Cómo cargarse a un cliente en 6 sencillos pasos
Este es un artículo de Rafael Martínez que me ha parecido magnífico porque, en su ironía, describe perfectamente la forma de enfocar la gestión de muchos hoteleros. Hago un simple corta/pega, todo el mérito es de Rafael.
Si te empeñas en acabar con tus clientes y no terminas de dar con la fórmula, sigue estos consejos. Son infalibles:
1- Prepara el terreno, reduciendo personal y bajando los precios a cambio de un servicio menos que mediocre.
2- Disfraza todo el entorno con un escaparate atractivo, para que el cliente pique y adquiera confianza en tu hotel. ¡Qué vaya directo y convencido!. Para esto pueden ayudarte los agentes de viajes, los receptivos, centrales de reservas,…, que quizá tengan la misma urgencia que tú para cazar.
3- Pon delante del cliente a el/la recepcionista más simpático, ese que, al menos, tiene un gesto lo suficientemente amable como para esconder cualquier error.
4- Bajo la excusa de la exigua tarifa que va a pagar, no te esmeres en ofrecer calidad. El cliente ha picado y ya está en el hotel. No se va a marchar y seguro que pagará. Es lo importante, el cobro y un número más para tu porcentaje de ocupación.

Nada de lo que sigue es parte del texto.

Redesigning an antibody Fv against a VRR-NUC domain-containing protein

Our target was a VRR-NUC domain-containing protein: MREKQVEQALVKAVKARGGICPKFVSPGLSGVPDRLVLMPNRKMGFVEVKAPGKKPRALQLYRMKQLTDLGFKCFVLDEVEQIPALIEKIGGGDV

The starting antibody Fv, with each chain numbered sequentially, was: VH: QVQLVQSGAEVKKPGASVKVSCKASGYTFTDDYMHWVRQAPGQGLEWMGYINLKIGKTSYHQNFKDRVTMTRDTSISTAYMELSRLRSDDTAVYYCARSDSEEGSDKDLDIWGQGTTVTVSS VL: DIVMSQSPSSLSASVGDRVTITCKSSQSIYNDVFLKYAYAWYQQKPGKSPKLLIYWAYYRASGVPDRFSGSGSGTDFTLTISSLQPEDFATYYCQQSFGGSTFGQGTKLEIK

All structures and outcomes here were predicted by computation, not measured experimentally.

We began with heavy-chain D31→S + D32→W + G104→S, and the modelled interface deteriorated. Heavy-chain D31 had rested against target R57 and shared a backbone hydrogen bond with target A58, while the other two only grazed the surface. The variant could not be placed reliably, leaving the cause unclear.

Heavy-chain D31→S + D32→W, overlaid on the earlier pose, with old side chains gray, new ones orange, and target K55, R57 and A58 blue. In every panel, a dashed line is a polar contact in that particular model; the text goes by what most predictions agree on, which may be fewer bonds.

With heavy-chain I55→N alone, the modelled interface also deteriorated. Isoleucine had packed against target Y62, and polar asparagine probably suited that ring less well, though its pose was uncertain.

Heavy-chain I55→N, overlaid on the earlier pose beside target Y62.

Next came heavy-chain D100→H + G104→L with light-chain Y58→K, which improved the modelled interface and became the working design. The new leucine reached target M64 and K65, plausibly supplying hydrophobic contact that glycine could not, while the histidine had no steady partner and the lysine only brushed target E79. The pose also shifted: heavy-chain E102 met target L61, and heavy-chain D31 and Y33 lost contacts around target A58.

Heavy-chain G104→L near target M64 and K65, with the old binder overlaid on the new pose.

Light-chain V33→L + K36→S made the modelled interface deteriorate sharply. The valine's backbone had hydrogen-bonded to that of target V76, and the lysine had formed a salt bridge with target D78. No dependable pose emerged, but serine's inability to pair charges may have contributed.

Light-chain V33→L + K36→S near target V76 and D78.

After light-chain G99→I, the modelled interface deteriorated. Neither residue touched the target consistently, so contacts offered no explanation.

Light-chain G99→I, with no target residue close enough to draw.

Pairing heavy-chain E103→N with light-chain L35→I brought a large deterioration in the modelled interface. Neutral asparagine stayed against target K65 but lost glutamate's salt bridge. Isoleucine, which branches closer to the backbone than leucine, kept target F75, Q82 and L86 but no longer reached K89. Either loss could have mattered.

5- Tras darle todo tipo de facilidades iniciales, cambia ahora las formas y ponle todas las dificultades que se te ocurran ante cualquier intento por su parte de seguir creyendo que está en el lugar adecuado. Esto es fácil con escaso personal, escasa formación, ayudado por poca creatividad e innovación. Total, tu hotel es un centro de coste / beneficio, y no un centro de ocio.

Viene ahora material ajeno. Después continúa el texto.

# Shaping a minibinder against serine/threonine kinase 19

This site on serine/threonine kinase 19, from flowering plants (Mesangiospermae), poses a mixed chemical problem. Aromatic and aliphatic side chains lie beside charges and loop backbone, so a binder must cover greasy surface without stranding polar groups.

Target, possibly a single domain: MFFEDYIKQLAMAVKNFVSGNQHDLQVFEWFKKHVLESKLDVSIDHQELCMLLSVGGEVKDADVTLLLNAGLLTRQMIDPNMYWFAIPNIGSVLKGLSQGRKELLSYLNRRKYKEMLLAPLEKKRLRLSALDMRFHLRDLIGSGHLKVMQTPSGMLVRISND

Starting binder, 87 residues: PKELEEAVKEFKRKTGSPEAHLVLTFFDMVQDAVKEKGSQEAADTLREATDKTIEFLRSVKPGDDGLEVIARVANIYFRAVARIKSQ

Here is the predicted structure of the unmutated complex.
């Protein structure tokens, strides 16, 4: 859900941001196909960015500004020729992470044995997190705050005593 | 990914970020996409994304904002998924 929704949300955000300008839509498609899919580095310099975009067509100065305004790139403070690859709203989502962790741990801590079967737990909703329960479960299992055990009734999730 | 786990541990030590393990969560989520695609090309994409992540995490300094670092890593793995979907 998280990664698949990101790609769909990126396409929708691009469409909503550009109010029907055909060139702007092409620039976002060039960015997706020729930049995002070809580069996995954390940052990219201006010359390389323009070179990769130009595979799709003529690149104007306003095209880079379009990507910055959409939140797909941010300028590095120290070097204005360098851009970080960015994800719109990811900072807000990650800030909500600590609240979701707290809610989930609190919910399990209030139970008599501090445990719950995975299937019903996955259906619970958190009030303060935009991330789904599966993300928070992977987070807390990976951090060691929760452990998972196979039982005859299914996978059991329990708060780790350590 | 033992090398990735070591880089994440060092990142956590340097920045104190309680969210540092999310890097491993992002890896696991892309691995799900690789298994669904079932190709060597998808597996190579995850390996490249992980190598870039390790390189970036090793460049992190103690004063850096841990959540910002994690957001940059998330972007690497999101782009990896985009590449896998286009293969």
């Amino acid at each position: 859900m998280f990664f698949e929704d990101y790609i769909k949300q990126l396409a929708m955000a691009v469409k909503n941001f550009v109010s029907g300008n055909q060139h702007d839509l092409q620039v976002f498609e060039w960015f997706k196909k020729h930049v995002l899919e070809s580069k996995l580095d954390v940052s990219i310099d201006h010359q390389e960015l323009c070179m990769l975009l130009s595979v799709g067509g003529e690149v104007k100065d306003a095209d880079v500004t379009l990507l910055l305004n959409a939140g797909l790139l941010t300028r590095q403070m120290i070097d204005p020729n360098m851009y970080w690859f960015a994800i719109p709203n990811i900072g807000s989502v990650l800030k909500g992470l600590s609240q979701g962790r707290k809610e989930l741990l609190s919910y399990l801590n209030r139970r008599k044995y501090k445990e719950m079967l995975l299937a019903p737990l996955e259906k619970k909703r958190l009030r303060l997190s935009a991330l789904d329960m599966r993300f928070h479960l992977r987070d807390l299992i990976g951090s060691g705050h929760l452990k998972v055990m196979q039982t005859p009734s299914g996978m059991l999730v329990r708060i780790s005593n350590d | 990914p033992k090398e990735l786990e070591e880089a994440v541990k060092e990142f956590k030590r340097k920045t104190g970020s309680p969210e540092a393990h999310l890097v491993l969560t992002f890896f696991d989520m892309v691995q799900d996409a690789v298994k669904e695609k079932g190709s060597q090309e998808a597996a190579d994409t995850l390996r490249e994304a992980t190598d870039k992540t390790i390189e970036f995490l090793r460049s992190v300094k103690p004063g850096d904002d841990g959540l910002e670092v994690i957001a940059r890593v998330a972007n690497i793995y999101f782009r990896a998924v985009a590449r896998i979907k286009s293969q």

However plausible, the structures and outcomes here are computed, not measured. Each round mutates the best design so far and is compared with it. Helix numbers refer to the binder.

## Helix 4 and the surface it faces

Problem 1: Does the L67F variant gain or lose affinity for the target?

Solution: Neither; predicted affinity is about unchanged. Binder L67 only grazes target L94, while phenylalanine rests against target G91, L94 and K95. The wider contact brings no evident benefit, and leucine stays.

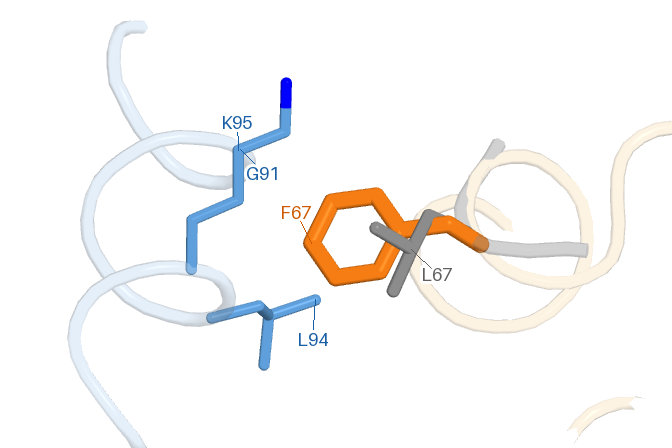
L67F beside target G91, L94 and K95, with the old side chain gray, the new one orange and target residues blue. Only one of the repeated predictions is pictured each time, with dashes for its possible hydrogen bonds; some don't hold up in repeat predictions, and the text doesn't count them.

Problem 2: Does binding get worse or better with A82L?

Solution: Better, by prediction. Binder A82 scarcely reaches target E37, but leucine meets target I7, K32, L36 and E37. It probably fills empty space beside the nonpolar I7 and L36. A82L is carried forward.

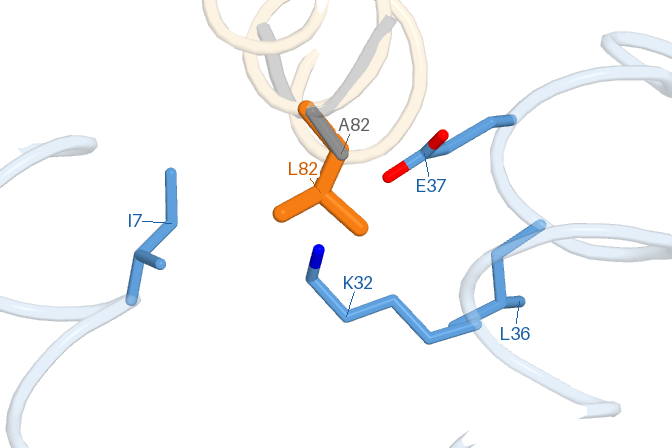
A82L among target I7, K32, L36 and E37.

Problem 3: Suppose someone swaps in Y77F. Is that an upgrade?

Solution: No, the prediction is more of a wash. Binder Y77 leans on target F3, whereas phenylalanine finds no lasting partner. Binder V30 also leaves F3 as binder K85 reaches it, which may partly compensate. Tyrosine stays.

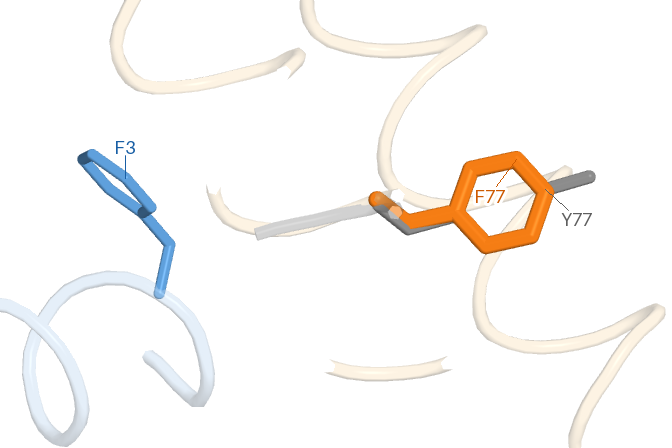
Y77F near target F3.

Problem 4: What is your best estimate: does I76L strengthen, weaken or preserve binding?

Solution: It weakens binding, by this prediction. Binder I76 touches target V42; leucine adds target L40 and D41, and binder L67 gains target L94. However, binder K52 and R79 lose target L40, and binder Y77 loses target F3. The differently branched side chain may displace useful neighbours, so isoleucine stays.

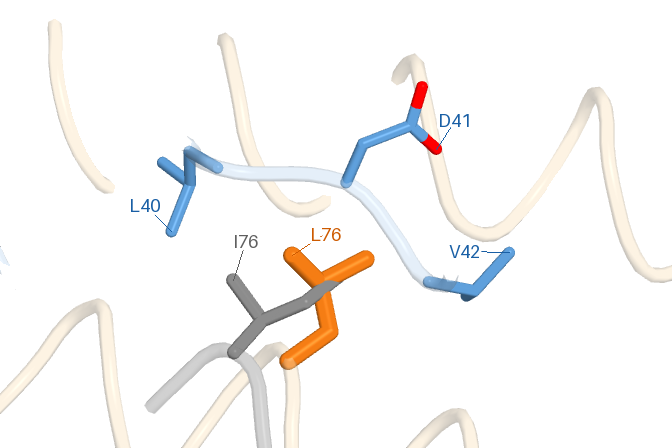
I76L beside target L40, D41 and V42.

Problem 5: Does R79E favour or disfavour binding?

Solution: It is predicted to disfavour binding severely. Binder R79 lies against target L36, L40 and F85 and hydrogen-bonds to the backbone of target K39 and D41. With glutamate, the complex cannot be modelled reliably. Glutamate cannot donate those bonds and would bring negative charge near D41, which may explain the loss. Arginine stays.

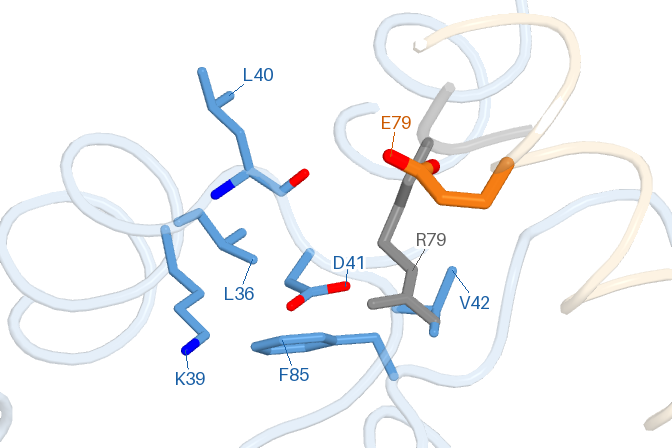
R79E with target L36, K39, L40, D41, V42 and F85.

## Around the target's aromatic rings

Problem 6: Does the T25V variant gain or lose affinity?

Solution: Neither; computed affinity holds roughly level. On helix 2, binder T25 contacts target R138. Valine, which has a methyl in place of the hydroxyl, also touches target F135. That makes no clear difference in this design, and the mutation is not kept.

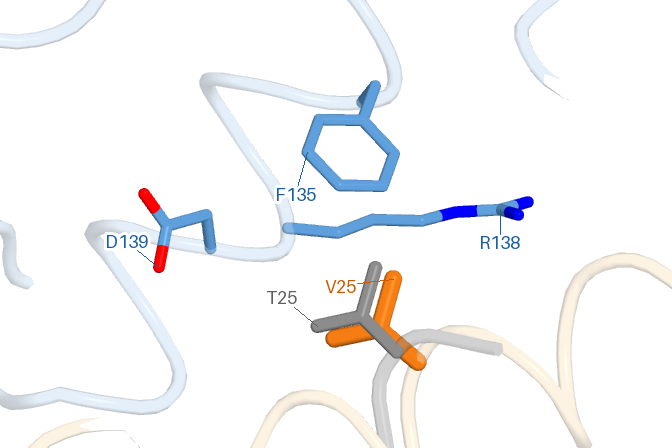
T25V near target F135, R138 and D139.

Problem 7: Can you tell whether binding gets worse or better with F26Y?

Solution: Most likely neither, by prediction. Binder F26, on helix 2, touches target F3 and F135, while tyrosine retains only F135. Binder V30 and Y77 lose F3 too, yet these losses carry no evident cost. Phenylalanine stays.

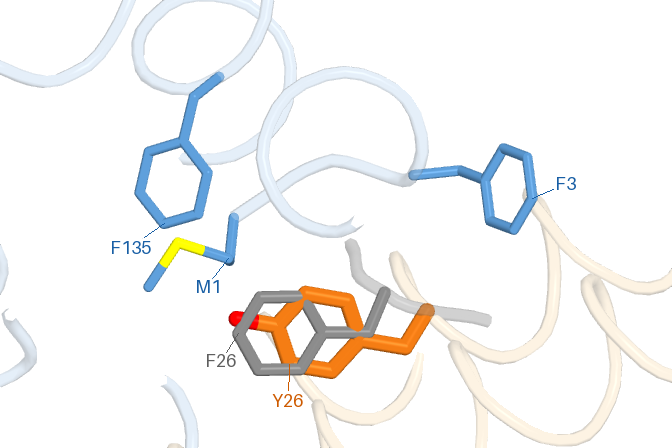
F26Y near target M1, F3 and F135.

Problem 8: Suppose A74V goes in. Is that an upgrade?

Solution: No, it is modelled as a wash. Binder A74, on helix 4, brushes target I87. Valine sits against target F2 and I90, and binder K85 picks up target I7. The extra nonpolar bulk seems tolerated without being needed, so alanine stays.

6- Si aún así, el cliente, con gesto incrédulo, continúa en su empeño por buscar su satisfacción, puedes hacerle escupir todo lo que ha consumido y acabar con él de forma definitiva.
Si te gusto este post, considera dejar tu comentario o suscribete al feed y consige los ultimos articulos en tu email.
Comentarios
hola Juan,
me parece muy acertado, y sólo quiero hacer un pequeño apunte… creo que se puede dar el caso en que, por ejemplo 5 recepcionistas mediocres y con pocas ganas de ofrecer un buen servicio, puedan desbaratar las vacaciones de los clientes (asignar habitación sin pararse a ver si ha pedido algo en especial, ponerse “chulo”,darle una habitación que aún está sucia, ignorar a los que están en el mostrador esperando y hacerles sentir invisibles, etc, etc), y en cambio, 2 recepcionistas felices, amables y con educación, pueden hacer que el cliente vea todo de color de rosa, y no le importe esperar un poco, ya que saben que van a recibir un servicio correcto.

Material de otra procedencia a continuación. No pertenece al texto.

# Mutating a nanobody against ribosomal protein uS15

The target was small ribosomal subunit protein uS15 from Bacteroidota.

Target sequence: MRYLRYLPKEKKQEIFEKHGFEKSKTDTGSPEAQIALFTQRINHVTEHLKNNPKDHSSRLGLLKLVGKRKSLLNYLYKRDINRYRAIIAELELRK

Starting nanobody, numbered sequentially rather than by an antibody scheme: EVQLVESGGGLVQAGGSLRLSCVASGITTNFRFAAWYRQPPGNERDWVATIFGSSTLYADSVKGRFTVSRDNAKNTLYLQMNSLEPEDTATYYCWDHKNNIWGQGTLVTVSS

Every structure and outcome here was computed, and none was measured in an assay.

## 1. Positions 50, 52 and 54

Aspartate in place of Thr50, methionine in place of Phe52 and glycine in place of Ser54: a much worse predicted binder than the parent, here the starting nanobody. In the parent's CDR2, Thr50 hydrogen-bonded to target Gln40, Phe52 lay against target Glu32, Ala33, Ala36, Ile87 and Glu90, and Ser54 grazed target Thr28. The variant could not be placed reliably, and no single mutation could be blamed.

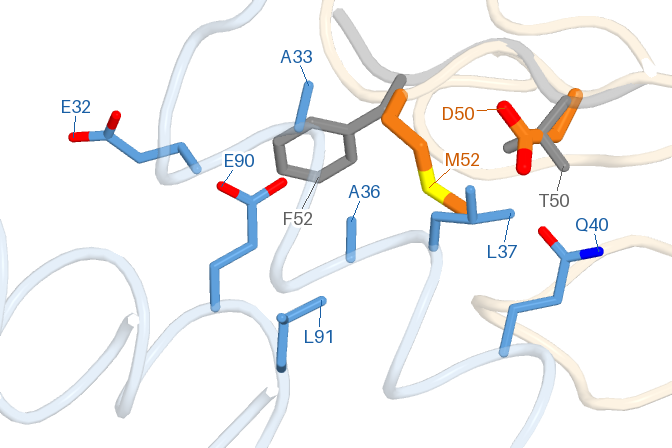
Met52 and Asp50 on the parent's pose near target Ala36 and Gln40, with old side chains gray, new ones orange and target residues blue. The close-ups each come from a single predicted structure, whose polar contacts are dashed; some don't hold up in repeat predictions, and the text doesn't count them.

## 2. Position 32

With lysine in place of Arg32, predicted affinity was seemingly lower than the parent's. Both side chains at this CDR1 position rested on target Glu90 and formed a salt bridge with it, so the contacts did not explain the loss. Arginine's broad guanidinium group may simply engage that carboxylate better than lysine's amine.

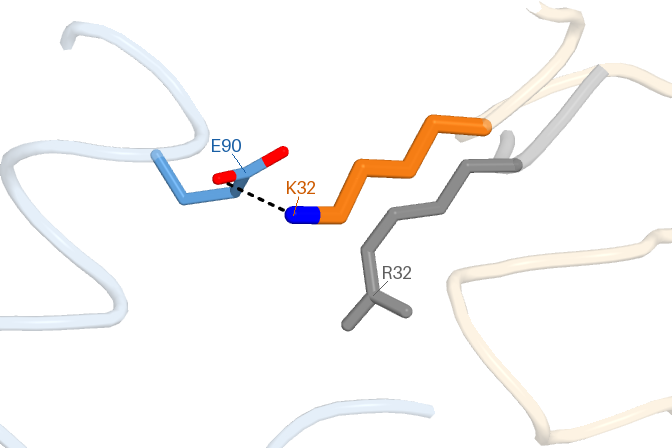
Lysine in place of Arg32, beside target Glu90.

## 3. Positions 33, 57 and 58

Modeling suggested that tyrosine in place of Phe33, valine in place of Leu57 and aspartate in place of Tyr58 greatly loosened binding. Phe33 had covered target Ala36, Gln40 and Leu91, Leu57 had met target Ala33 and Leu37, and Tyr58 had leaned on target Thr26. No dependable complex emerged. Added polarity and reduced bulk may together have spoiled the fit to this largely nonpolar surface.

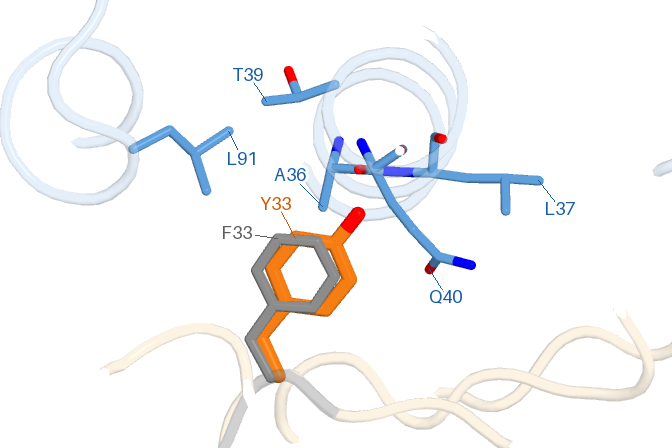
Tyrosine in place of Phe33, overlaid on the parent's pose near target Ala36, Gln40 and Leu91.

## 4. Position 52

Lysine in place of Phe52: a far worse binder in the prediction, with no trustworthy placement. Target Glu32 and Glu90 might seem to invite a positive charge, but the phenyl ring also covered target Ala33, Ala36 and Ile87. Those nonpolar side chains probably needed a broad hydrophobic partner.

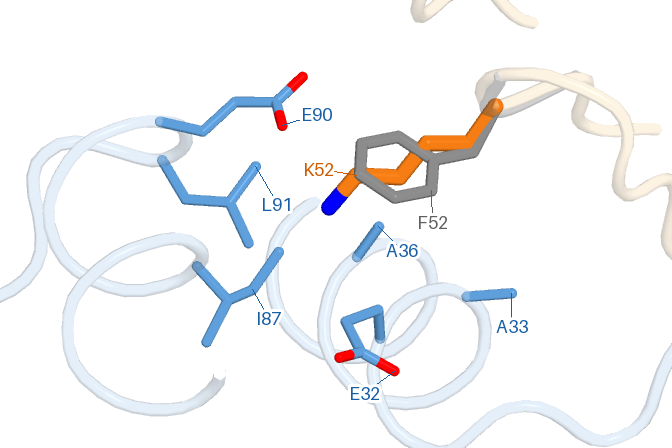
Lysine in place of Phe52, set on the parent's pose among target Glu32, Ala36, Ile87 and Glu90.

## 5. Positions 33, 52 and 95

yo lo que veo es que hay gente en un puesto de trabajo, pero que realmente no está por vocación, sino por casualidad o necesidad de trabajar en algo, sea lo que sea, y ha caído en un hotel porque “pasaba por ahí”.
no sólo pasa en un hotel, sino en cualquier lugar donde haya clientes esperando recibir un servicio aceptable.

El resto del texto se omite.